START Information provided
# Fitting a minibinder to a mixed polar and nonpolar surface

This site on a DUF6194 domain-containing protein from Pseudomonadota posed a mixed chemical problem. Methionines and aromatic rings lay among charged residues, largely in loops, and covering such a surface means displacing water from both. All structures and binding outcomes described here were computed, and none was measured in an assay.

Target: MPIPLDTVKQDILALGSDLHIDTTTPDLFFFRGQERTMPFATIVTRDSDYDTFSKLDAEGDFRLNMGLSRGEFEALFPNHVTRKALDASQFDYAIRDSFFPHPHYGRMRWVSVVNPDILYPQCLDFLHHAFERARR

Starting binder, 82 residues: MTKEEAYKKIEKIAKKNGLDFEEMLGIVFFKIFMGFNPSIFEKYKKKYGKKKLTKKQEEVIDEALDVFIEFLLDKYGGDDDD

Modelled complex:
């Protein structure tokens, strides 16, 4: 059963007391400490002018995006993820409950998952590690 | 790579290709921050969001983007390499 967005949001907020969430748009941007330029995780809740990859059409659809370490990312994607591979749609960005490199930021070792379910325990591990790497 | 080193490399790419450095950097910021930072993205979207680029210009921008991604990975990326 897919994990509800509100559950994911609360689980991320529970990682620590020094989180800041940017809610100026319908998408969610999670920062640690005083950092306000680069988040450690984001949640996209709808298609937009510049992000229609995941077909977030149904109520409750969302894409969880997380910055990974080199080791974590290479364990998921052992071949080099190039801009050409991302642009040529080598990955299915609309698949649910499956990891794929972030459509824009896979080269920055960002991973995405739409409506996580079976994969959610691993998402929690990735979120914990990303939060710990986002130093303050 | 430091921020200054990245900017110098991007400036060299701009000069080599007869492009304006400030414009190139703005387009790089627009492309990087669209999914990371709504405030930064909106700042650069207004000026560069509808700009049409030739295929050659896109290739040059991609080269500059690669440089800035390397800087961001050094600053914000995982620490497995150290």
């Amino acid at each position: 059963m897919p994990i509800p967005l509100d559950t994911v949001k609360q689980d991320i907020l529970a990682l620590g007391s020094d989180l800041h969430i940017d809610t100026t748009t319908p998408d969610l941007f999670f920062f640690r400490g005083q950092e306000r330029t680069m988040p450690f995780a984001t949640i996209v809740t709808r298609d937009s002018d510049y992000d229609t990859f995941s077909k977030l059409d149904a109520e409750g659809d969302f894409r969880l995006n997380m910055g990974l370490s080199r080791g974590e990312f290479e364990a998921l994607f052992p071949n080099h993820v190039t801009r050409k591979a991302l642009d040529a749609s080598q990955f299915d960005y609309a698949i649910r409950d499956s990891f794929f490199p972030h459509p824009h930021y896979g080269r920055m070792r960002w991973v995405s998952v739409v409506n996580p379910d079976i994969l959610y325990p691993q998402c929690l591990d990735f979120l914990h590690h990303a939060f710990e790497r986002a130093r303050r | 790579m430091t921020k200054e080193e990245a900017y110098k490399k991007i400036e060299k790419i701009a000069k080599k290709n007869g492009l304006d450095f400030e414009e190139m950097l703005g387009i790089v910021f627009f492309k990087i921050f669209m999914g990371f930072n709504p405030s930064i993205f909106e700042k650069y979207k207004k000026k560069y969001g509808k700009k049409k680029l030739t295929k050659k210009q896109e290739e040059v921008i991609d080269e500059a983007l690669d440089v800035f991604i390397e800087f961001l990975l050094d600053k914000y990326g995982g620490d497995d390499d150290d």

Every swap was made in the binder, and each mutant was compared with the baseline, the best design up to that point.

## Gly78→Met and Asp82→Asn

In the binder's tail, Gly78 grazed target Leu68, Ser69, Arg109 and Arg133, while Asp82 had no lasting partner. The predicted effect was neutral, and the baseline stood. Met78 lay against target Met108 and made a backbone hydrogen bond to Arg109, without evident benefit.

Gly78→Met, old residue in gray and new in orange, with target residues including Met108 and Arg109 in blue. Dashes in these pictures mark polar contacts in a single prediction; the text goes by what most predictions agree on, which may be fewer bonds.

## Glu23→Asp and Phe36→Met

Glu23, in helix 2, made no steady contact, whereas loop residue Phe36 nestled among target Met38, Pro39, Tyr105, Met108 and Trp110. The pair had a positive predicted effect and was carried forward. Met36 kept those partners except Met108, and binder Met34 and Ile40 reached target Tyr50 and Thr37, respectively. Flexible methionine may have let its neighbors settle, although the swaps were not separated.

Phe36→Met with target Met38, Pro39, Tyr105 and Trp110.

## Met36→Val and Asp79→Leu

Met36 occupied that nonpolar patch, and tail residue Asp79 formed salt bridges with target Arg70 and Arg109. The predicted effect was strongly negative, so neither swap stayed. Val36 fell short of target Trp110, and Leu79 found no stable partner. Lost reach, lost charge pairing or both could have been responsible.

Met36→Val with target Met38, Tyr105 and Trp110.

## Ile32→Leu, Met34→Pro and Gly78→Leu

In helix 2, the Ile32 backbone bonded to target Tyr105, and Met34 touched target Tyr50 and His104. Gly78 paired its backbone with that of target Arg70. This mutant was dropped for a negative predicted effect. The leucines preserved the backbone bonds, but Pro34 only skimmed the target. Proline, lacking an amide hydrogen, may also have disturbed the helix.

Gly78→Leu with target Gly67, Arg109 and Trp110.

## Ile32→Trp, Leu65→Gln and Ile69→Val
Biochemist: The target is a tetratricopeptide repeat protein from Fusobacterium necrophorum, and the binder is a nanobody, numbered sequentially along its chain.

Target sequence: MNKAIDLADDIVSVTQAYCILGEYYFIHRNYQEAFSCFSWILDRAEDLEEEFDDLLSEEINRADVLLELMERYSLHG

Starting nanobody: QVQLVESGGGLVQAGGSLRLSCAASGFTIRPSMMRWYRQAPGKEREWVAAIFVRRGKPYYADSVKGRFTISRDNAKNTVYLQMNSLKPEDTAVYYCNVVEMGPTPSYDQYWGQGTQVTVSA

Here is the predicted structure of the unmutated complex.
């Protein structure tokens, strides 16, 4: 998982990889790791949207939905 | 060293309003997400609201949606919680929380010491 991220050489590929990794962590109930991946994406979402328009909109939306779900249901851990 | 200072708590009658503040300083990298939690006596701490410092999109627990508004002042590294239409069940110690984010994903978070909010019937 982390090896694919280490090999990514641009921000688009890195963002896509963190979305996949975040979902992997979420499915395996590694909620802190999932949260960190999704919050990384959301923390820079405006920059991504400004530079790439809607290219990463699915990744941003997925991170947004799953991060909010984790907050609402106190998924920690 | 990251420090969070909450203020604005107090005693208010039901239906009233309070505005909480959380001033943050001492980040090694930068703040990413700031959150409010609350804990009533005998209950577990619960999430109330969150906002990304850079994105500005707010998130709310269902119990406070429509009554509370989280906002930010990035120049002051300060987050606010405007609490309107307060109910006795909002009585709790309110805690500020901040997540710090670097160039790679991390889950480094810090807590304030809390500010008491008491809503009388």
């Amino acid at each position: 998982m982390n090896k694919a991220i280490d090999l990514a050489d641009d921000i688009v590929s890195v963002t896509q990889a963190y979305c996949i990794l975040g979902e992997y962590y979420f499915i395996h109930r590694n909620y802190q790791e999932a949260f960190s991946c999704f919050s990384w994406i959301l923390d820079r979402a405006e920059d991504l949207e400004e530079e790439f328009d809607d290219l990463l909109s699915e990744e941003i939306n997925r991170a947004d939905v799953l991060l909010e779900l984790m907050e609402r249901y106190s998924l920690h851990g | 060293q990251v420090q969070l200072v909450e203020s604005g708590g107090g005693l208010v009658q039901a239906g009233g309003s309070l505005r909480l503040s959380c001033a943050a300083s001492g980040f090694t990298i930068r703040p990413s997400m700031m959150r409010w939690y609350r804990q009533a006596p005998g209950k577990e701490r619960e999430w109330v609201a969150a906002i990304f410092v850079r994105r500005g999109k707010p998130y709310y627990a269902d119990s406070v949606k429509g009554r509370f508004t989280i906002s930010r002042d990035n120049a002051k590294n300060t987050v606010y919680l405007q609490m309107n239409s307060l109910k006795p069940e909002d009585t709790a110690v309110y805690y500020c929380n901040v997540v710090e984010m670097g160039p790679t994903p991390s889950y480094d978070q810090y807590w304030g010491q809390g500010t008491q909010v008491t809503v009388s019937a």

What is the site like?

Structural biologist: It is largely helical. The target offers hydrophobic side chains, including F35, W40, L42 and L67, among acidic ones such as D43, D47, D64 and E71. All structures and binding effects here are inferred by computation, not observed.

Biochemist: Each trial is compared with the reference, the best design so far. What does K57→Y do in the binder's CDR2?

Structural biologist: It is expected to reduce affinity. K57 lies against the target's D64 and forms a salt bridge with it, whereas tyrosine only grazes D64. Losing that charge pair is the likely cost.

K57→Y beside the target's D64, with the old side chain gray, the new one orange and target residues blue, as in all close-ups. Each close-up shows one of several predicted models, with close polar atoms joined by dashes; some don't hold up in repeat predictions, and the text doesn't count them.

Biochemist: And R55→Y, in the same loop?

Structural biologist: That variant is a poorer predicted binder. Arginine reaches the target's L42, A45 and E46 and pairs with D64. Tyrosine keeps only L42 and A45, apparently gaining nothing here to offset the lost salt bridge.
END Information provided
Each line in the data that holds the string "best" needs to be copied.

Answer space —
Every swap was made in the binder, and each mutant was compared with the baseline, the best design up to that point.
Biochemist: Each trial is compared with the reference, the best design so far. What does K57→Y do in the binder's CDR2?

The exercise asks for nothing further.